— REQUIRED WORK —
All that is needed is the number of lines in the records that contain the word "below", stated without anything else.
----- PROVIDED MATERIAL -----
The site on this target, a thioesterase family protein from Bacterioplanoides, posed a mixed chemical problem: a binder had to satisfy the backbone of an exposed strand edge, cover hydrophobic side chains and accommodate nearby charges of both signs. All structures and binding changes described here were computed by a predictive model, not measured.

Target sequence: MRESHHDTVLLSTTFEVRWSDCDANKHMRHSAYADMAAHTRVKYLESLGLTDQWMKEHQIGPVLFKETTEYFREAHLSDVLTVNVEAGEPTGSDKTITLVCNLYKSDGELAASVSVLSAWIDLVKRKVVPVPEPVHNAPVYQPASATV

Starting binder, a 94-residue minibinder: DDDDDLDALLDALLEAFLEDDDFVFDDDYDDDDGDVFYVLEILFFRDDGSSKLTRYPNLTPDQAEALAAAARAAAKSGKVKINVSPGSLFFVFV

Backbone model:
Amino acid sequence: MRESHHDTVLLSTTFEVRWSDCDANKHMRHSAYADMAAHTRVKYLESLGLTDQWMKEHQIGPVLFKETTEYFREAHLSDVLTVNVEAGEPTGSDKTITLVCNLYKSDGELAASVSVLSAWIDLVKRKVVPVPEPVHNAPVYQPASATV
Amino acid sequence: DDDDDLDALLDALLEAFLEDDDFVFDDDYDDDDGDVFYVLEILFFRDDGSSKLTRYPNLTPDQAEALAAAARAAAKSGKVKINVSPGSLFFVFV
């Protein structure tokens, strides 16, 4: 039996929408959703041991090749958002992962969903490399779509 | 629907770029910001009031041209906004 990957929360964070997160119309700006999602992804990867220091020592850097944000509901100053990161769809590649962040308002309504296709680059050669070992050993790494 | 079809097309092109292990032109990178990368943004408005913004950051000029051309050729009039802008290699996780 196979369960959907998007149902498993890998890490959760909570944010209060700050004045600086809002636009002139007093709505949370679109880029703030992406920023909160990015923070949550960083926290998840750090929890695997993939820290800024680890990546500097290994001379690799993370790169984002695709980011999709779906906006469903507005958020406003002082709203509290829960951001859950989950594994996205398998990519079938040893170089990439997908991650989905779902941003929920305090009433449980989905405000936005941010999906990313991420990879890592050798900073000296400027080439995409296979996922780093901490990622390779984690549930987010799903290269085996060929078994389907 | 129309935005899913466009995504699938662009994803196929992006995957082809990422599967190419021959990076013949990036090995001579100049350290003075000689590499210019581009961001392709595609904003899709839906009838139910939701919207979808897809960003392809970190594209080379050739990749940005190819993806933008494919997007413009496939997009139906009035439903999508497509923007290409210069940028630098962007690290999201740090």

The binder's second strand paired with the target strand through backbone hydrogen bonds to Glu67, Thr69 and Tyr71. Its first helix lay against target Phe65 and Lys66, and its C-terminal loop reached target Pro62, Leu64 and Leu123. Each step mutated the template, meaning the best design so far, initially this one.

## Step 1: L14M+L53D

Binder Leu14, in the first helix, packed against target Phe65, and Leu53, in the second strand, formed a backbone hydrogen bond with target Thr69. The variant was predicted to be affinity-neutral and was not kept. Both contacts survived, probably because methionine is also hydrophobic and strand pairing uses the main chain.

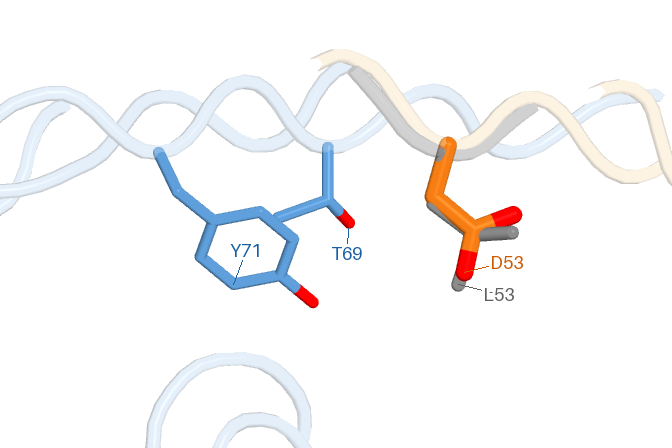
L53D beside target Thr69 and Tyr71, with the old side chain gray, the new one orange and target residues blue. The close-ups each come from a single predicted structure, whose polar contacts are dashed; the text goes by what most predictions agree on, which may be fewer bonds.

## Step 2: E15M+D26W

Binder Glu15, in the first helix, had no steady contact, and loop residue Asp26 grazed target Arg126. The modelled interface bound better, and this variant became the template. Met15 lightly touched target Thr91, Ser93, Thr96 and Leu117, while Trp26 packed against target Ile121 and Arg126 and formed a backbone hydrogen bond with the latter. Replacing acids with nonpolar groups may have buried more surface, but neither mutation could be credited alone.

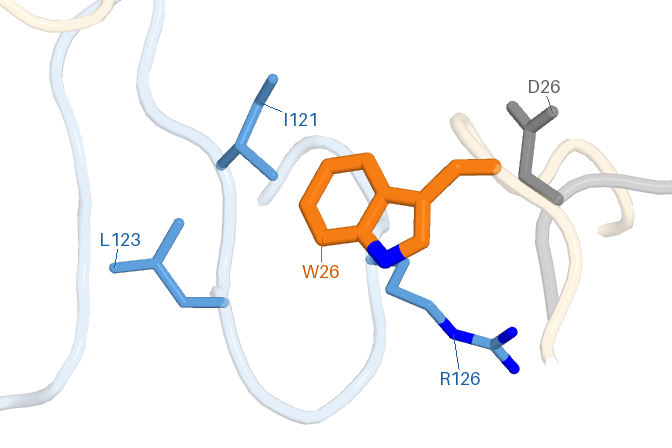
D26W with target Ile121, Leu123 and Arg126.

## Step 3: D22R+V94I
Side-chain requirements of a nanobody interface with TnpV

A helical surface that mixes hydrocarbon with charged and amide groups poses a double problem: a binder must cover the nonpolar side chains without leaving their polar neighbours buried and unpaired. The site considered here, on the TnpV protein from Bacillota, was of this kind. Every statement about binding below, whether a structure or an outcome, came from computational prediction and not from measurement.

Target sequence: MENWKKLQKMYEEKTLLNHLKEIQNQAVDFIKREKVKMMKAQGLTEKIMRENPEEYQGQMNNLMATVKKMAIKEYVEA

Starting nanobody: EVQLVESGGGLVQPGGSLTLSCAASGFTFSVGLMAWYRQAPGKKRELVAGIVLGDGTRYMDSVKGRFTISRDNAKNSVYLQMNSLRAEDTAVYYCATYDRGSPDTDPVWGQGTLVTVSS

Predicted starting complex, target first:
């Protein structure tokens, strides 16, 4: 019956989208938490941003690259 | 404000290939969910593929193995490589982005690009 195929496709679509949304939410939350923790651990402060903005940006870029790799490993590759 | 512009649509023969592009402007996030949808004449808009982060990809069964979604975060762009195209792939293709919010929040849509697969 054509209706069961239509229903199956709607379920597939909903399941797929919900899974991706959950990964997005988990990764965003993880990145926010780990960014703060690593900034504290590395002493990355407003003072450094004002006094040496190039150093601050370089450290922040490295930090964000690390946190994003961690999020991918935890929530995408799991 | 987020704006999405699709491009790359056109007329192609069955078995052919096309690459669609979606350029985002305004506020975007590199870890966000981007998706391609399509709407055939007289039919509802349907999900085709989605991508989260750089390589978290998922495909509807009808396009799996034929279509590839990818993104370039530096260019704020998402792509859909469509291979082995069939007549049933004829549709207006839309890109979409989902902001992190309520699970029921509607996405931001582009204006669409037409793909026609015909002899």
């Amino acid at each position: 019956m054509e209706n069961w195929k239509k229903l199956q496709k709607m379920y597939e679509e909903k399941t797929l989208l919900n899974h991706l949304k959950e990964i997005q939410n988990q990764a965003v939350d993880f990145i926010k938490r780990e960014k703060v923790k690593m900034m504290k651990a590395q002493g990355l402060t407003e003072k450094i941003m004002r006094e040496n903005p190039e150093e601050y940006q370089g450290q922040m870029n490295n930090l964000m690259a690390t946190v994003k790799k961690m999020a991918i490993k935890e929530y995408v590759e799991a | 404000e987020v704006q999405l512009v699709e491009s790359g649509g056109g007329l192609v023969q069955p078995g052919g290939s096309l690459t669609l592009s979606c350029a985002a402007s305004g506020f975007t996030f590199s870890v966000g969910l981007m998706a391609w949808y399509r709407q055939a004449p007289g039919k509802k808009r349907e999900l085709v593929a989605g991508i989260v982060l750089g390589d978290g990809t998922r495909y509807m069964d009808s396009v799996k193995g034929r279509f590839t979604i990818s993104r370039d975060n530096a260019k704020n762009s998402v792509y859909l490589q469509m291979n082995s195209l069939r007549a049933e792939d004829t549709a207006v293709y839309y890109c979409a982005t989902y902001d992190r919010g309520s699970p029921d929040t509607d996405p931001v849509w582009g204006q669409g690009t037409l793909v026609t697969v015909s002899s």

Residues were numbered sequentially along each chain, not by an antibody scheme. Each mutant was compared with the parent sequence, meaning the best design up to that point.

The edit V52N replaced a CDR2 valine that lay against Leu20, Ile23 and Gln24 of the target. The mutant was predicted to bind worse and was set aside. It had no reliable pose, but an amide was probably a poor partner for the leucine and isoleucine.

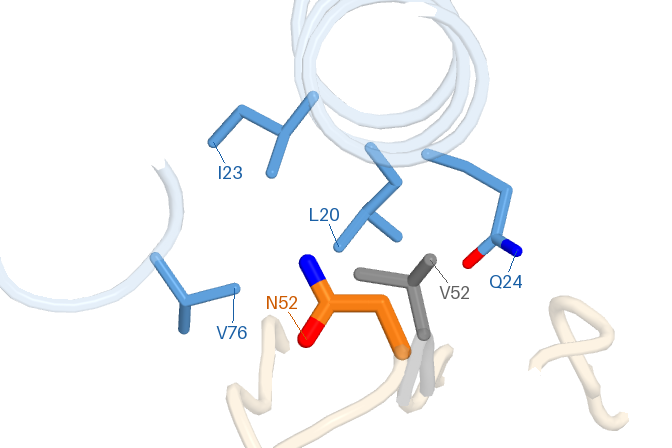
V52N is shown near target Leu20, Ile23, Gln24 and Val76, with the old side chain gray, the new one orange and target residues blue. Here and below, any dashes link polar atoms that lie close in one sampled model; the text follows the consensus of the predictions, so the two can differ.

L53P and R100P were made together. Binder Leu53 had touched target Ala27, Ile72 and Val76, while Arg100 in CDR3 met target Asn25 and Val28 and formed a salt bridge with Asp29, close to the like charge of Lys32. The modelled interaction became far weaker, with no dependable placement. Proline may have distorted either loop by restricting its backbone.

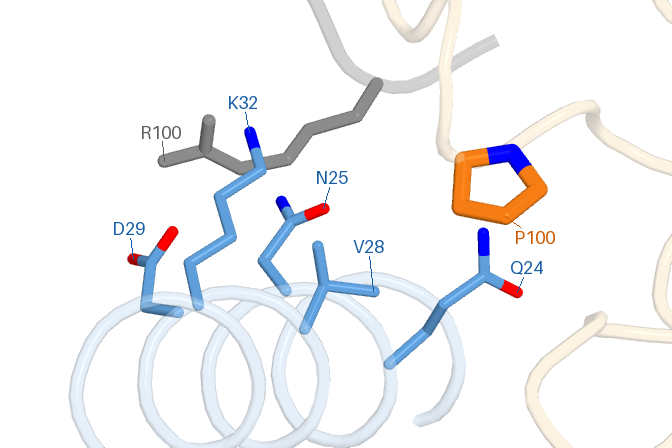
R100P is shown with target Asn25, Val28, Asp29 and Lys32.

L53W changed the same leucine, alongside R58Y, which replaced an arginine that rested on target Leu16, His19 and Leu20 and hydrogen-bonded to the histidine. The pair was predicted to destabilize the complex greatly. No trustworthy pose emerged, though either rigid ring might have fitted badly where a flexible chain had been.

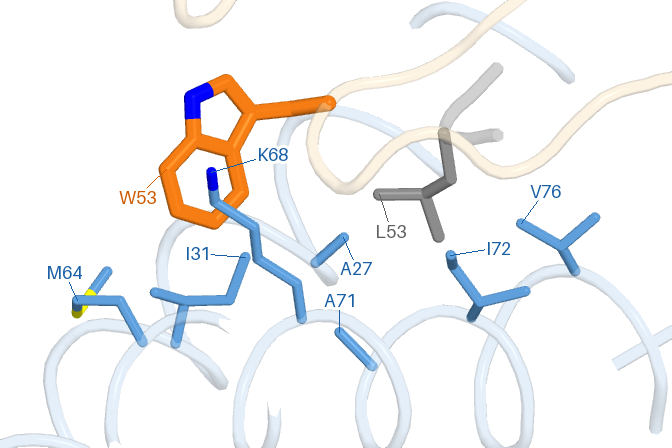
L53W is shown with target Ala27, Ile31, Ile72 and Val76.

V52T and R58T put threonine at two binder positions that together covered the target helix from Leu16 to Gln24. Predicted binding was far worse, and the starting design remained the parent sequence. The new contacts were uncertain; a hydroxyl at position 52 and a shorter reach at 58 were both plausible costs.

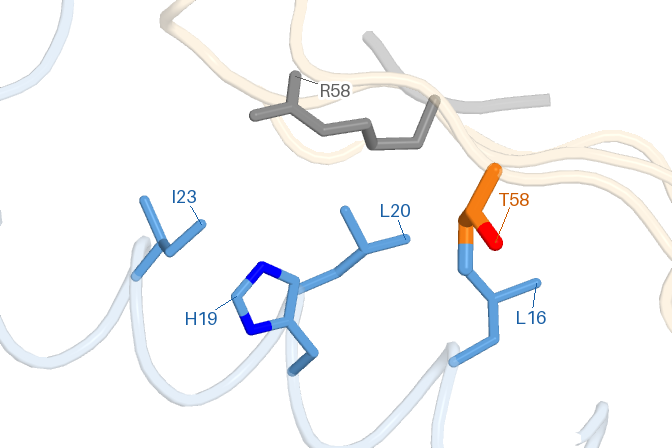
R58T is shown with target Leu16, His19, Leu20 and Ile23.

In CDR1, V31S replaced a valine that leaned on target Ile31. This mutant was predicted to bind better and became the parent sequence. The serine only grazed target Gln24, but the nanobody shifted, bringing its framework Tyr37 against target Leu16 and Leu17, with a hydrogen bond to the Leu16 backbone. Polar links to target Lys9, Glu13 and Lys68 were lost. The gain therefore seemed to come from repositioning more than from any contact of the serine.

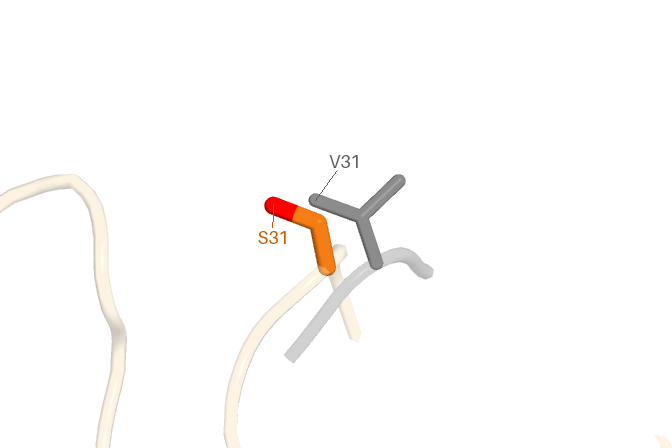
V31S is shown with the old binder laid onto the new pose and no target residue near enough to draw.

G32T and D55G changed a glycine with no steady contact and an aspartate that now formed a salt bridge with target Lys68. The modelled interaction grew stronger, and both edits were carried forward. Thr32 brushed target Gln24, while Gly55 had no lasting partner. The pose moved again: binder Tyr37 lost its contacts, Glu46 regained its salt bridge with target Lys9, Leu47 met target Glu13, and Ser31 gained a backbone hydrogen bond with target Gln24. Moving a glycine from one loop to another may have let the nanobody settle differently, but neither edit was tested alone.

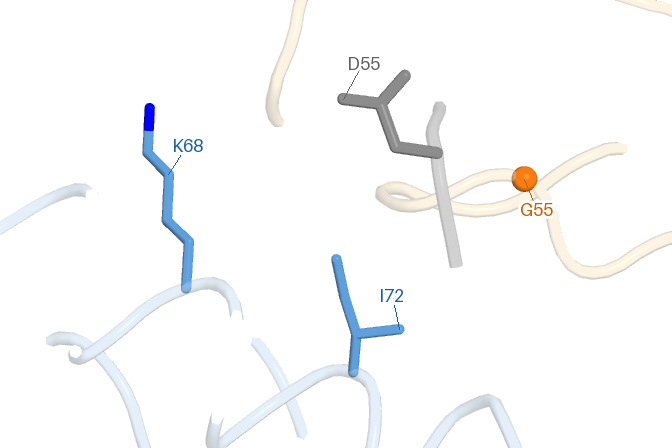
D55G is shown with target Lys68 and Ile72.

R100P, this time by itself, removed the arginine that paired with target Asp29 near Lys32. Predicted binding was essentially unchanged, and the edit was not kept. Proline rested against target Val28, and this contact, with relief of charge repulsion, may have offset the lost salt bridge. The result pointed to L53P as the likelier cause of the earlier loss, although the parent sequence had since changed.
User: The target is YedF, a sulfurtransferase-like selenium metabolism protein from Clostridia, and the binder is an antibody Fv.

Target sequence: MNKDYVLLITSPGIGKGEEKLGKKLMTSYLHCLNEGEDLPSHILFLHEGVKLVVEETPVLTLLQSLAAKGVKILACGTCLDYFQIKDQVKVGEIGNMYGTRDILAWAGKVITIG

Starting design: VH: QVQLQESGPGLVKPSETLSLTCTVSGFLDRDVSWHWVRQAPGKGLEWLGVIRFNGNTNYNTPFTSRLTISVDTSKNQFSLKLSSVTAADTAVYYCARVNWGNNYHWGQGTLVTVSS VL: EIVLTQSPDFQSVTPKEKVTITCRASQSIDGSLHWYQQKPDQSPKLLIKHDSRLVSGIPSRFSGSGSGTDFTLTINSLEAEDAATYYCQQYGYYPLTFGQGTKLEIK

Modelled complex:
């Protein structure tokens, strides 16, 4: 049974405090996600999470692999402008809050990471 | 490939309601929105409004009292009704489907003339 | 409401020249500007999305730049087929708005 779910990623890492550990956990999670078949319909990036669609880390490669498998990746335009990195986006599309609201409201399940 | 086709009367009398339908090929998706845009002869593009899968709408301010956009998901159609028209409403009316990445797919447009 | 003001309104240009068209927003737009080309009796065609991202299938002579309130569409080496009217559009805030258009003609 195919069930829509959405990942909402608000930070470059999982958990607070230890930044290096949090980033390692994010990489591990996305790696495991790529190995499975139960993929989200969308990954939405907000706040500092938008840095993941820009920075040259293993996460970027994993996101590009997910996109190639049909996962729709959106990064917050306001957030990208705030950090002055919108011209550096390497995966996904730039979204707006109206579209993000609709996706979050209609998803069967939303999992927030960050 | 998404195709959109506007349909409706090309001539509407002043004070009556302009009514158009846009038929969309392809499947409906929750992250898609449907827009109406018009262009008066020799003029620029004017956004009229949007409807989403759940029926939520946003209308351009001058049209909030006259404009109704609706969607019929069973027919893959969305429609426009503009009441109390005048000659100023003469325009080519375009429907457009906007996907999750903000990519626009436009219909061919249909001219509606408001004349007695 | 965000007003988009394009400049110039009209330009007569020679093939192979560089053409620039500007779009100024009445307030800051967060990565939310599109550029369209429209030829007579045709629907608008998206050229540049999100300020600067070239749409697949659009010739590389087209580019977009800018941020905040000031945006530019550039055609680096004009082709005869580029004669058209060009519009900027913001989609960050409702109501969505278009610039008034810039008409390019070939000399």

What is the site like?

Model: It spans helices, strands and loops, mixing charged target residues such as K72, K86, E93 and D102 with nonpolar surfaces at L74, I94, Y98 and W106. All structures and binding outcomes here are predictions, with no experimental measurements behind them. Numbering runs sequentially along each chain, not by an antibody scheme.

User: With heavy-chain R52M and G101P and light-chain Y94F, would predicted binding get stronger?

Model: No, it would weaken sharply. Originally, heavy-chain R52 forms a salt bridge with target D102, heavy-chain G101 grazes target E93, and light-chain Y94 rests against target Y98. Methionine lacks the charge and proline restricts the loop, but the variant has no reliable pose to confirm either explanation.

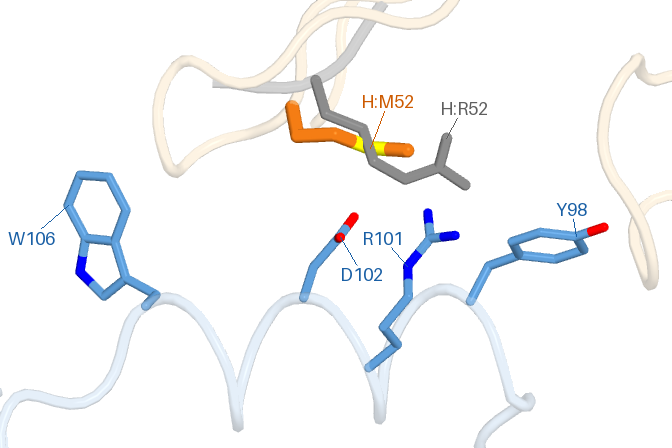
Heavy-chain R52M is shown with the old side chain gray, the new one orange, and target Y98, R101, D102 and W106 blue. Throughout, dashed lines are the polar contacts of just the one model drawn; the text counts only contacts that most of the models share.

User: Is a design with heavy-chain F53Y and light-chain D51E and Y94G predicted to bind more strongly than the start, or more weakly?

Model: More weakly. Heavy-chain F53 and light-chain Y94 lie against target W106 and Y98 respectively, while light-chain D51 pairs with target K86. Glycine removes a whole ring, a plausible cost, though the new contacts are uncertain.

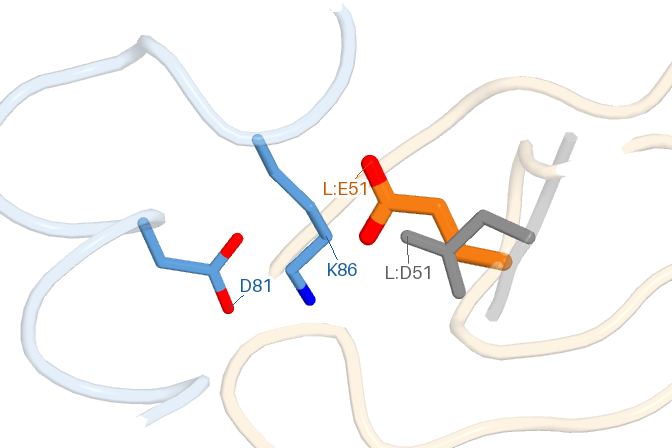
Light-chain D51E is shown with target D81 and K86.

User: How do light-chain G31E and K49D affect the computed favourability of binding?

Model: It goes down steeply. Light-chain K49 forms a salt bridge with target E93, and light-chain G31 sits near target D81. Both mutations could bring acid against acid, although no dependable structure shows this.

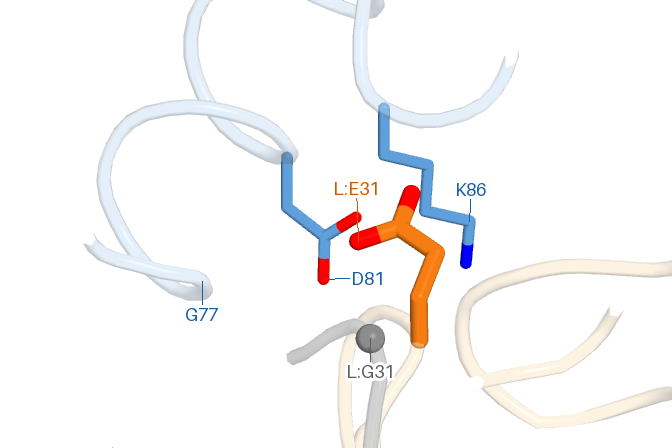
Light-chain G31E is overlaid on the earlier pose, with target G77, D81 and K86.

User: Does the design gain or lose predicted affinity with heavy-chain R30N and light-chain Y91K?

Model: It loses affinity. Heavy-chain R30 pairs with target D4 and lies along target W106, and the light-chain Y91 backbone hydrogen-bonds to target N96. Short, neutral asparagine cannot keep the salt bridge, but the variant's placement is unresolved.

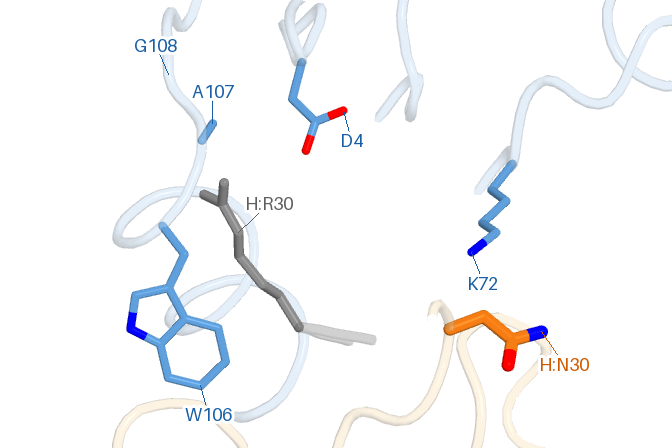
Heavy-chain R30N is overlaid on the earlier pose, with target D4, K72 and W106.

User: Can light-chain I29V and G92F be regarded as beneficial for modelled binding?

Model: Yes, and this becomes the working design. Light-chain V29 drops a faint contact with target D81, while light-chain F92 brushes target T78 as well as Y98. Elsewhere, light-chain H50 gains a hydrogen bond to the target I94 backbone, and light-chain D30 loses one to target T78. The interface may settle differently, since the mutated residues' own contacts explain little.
-----
— TASK OUTPUT —
2